As a nation that has become known as the boiler room capital of Europe, Spain’s tougher approach may have implications for many people working in such operations, whether knowingly or unknowingly. It is possible that many such operations will move away, with eastern Europe and south east Asia the most likely destinations. But any clampdown on such operations within Spain’s borders could have severe repercussions for anyone involved. Three months ago, 110 people were arrested across Europe and the US in a coordinated international effort to tackle the problem of boiler rooms. The majority of arrests were in Spain – specifically Barcelona, Madrid and Marbella – which indicates that investigators are taking a very close eye on such operations in that country. The authorities involved maintained that they were going after those at the top of the operations rather than the hired hands; who often do not suspect that the investments they are selling are in any way illegal. But that is not to say that many people who thought they were simply earning honest euros may not find themselves on the wrong end of a prosecution. Such people should be viewing the hardening of the Spanish position on corruption as a warning to check the legality of the firm they are working for or even just get out without making any such enquiries.

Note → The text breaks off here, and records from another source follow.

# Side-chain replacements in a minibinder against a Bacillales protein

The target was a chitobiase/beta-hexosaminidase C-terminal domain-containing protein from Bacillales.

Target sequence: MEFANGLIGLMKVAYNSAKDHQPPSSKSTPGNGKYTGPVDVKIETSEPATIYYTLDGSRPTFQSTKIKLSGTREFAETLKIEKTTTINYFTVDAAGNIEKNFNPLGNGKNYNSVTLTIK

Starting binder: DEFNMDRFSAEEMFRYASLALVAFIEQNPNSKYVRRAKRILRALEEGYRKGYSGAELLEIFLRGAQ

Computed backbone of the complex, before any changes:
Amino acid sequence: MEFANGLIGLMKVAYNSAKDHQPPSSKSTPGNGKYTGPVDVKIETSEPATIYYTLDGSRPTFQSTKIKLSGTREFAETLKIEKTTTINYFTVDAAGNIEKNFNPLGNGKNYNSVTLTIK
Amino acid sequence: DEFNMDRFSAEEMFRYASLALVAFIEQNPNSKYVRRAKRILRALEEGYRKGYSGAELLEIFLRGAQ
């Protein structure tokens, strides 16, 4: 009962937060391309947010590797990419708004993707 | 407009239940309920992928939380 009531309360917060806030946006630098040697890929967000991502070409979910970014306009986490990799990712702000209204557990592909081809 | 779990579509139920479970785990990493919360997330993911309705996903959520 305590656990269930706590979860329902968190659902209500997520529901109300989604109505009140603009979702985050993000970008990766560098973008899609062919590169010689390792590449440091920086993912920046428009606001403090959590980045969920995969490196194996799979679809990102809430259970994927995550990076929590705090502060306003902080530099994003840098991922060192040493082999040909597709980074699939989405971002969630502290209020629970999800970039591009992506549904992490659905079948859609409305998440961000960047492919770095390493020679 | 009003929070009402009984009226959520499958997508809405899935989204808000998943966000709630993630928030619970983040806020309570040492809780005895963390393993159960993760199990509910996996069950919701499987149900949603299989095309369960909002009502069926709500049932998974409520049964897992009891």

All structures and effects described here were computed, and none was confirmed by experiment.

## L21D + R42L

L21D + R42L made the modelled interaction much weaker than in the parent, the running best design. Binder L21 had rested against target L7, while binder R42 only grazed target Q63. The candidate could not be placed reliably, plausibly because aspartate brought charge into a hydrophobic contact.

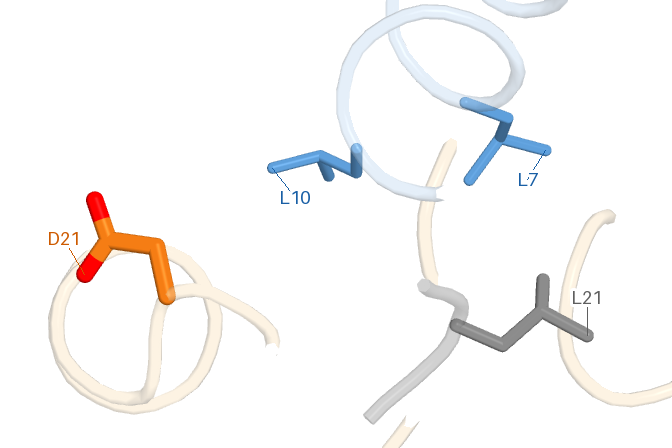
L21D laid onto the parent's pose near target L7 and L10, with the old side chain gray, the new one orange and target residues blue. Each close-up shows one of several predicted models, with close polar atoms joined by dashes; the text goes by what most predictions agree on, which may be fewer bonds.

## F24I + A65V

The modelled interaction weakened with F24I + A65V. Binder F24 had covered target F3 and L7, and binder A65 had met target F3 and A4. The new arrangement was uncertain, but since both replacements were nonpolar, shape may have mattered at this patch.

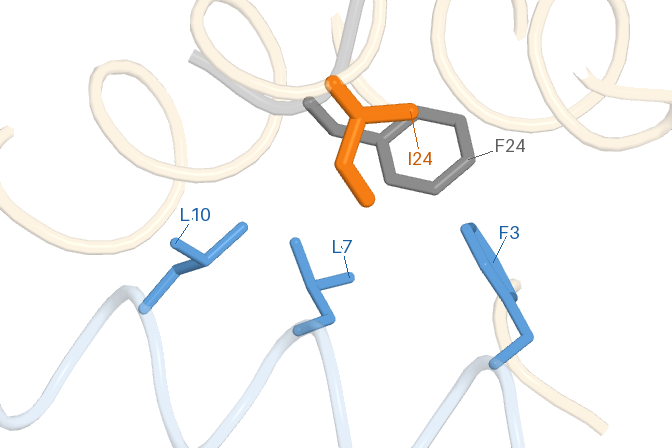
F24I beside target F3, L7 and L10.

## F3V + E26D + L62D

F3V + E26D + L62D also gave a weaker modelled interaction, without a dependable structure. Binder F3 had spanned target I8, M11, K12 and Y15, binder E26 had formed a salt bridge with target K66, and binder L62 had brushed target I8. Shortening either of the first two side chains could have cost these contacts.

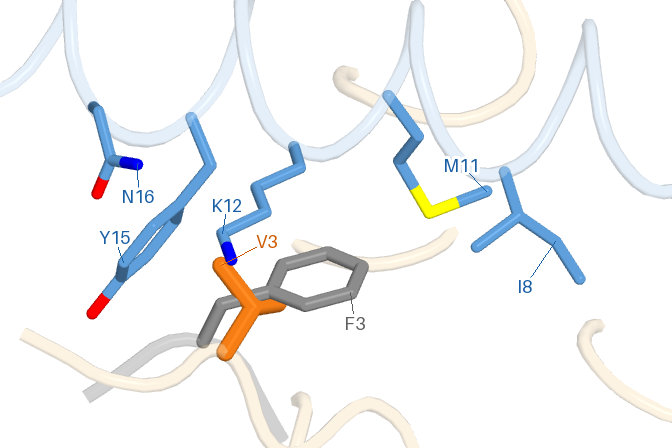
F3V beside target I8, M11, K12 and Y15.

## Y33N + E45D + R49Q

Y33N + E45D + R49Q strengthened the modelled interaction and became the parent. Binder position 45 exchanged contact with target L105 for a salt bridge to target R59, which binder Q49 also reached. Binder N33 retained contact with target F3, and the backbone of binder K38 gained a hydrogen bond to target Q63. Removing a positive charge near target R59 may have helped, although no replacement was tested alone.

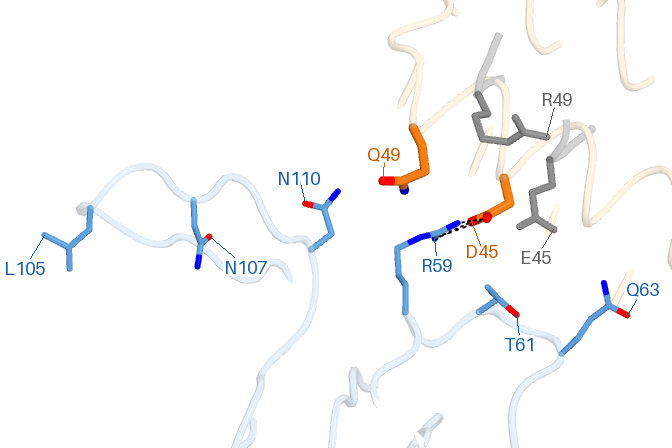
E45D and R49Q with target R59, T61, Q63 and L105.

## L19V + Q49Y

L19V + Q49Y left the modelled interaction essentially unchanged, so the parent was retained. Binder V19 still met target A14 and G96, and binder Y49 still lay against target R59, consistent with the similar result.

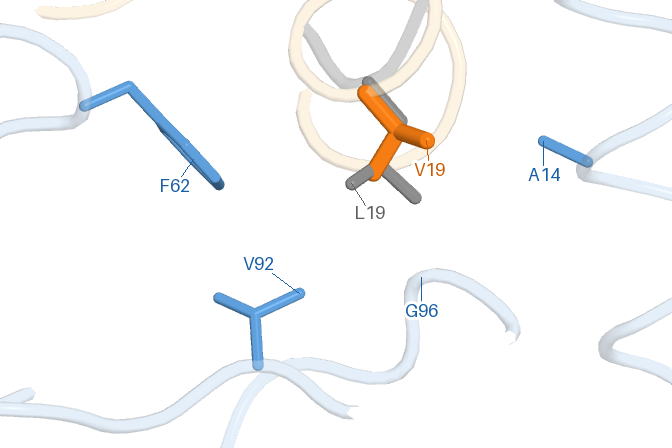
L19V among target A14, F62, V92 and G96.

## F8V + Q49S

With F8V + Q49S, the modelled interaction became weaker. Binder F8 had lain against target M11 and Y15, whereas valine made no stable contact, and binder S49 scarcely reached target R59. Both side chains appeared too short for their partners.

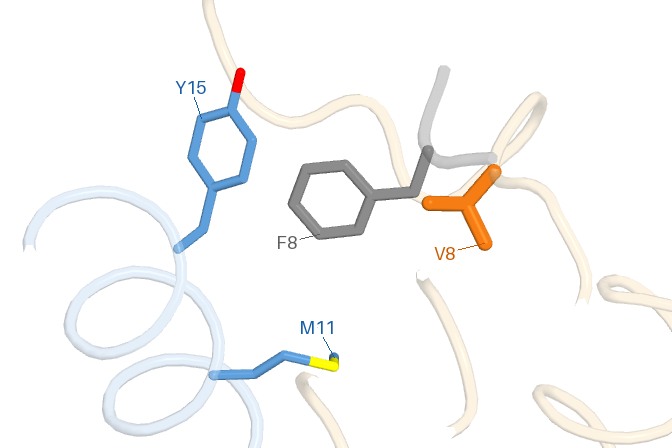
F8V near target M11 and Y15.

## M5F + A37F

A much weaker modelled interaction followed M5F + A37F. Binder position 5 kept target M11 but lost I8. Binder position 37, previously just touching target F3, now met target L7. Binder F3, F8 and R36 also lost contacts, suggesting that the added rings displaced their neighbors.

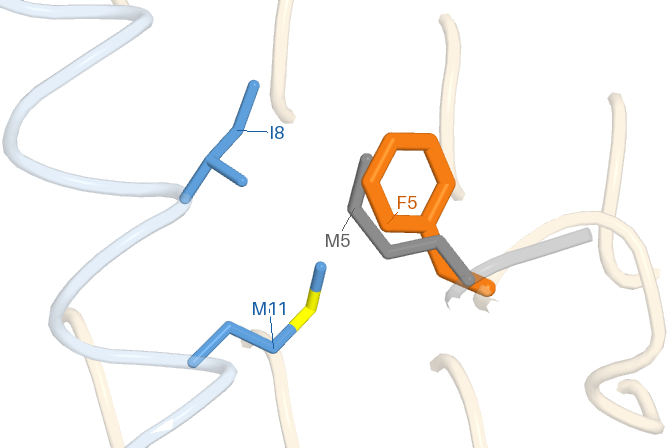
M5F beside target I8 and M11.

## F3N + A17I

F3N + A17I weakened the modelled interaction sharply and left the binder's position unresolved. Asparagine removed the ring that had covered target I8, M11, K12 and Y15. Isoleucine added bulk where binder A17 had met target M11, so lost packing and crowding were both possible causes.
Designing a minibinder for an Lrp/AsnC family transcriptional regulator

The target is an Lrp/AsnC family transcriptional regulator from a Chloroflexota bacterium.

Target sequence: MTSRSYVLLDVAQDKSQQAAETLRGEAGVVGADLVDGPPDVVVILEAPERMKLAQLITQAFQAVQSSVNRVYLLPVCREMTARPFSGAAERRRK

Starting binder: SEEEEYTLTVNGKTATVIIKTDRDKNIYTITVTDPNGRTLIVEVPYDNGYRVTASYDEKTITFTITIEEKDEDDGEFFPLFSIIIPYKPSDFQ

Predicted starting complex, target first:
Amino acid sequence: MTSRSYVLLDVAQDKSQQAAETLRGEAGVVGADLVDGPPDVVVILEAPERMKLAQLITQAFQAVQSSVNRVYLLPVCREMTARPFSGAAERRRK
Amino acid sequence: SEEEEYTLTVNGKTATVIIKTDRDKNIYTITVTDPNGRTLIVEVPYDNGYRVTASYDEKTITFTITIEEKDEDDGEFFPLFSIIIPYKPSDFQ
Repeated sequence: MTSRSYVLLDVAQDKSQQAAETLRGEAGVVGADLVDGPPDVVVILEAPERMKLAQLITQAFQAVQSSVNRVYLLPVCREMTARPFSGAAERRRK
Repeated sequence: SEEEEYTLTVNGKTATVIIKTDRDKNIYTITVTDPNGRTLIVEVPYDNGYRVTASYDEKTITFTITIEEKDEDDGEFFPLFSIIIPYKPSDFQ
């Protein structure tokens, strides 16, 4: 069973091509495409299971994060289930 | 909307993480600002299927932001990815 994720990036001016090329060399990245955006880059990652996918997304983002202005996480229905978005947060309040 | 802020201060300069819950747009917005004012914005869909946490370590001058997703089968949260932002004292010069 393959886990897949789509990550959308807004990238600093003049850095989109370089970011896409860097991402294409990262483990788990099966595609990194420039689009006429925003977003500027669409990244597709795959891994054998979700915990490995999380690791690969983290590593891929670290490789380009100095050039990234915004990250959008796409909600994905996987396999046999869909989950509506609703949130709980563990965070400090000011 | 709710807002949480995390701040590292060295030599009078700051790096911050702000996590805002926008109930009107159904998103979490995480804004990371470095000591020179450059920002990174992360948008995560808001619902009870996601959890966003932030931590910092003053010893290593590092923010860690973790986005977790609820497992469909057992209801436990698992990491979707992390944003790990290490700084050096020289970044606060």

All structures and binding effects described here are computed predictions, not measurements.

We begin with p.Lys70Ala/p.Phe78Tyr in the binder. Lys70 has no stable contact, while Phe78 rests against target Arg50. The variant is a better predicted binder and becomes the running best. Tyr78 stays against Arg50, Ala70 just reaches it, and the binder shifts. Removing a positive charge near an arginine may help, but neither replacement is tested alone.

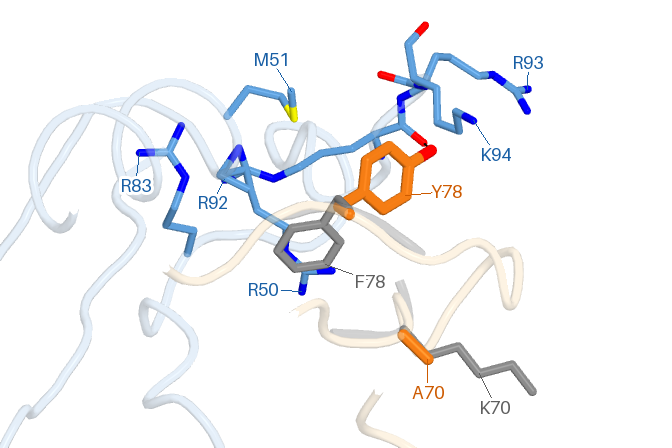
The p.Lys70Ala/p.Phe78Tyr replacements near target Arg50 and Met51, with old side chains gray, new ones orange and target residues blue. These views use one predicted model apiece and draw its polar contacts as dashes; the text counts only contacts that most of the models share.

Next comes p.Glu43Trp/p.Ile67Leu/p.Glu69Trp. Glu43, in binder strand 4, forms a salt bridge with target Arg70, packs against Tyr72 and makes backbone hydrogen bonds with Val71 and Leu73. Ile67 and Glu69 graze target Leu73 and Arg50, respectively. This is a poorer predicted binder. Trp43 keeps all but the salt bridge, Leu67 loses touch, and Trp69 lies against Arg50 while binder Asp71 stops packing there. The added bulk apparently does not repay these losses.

Spain may have a bad reputation for corruption but, as February’s international operation showed, it is not short of partner countries when it comes to running investigations. The globalised economy and technological advances have made it far more logical and much easier for agencies from various countries to work together to tackle crime that goes beyond borders. If Spain can achieve such arrests with its current unenviable reputation it remains to be seen just what it can achieve in tackling crime when it hits its stride and earns the further trust and assistance of its foreign crime fighting counterparts.
When you also consider that the draft EU anti-money laundering directive (AMLD) is set to create a public central register in each country of the ultimate beneficial owners of legal arrangements such as companies, foundations, holdings and trusts it appears that Spain is already about to receive outside assistance. AMLD is also set to order banks, financial institutions, auditors, lawyers, accountants, tax advisors and real estate agents to be more vigilant about suspicious transactions. The aim is to take a risk-based approach so that EU states can better identify money laundering and criminal financing risks.
Things are now happening both within and beyond Spain’s borders to make the country more resistant to corruption. Quite how many people fall victim to this resistance remains to be seen.